Il gruppo guidato da Gates, in particolare ha lasciato un segno positivo sugli operatori e balza oggi in Borsa di 1,16 dollari, a 24,01 dollari, dopo aver annunciato una maxi-operazione di buyback di azioni proprie per un controvalore di 40 miliardi di dollari e aver rialzato le stime su utili e vendite del trimestre in corso.

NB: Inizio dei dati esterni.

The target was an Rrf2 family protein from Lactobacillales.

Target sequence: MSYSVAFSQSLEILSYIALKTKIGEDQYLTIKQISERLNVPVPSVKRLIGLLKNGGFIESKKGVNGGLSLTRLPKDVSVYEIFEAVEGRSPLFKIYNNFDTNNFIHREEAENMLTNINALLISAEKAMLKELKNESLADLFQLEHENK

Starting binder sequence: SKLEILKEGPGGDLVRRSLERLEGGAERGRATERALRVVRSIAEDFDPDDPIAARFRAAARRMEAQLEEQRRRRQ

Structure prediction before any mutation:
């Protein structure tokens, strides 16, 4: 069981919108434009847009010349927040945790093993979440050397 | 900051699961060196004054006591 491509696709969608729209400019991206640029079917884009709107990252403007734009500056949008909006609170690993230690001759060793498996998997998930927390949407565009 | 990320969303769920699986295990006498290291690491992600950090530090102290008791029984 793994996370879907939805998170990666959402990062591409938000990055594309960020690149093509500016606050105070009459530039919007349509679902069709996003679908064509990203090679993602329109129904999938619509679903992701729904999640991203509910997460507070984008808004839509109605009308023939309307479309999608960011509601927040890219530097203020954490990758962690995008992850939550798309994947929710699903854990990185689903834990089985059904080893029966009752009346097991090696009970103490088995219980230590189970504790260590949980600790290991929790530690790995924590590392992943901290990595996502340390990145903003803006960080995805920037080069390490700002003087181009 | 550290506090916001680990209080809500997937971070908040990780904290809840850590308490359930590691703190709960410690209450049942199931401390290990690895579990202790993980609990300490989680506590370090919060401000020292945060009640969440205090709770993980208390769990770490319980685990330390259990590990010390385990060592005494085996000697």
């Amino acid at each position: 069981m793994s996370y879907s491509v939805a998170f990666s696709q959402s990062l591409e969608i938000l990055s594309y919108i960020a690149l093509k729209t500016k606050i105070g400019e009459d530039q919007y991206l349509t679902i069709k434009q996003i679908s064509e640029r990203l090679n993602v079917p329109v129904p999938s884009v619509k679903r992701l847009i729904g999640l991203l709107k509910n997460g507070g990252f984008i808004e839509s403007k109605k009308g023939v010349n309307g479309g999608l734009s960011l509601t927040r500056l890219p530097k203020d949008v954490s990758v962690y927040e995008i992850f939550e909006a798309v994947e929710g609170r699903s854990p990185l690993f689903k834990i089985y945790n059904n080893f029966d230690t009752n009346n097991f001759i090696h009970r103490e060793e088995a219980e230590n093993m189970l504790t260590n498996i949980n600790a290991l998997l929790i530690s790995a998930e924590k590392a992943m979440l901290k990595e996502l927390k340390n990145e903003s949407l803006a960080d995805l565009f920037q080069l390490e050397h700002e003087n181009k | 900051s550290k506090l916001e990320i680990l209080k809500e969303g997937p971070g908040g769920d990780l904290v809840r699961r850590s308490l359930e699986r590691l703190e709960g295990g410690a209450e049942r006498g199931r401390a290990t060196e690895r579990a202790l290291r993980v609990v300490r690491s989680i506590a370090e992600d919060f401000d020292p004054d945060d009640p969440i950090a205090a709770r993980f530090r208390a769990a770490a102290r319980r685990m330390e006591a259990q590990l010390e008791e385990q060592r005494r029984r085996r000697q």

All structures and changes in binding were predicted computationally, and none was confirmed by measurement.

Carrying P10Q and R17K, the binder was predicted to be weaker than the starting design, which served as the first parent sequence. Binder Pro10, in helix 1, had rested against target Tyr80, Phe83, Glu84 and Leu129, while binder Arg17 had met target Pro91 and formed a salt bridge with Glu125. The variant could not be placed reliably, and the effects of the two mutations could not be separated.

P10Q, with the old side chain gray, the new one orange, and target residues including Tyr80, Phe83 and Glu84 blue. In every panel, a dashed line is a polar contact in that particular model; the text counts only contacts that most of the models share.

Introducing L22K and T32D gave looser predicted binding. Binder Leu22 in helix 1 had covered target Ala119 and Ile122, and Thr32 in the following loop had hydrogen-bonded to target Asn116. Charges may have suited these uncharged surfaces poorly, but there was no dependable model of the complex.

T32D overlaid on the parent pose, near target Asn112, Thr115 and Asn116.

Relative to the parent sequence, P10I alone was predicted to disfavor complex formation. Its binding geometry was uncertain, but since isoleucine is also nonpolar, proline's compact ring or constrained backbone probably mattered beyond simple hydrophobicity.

Google invece, pur avendo riportato utili più che raddoppiati nel trimestre, a 721,1 milioni di dollari (2,33 dollari per azione), superando le attese medie degli analisti (2,22 dollari), viene comunque punito dagli operatori e lascia sul terreno 6,69 dollari, a 380,43 dollari, in quanto è abituato generalmente a fornire sorprese più positive al mercato con risultati-boom che spiazzano anche gli esperti più ottimisti.

Sempre nel comparto tech e in particolare nel depresso campo dei semiconduttori, va giù Advanced Micro Devices dopo aver diffuso una trimestrale inferiore alle attese: la maggior rivale di Intel cede dunque 2,15 dollari, a 19,47 dollari. Sorride invece la compagnia biotech Amgen che balza di 2,16 dollari, a 66,08 dollari, dopo aver rialzato le stime sugli utili dell’anno.

Quando sono trascorse due ore e mezza circa dall’avvio delle contrattazioni, questa la situazione dei principali indici della Borsa Usa: il Dow Jones scende dello 0,52% (10.871,51 punti), lo S&P 500 segna un’analoga perdita, a 1.342,64 e il Nasdaq arretra dello 0,84% (2.022,39).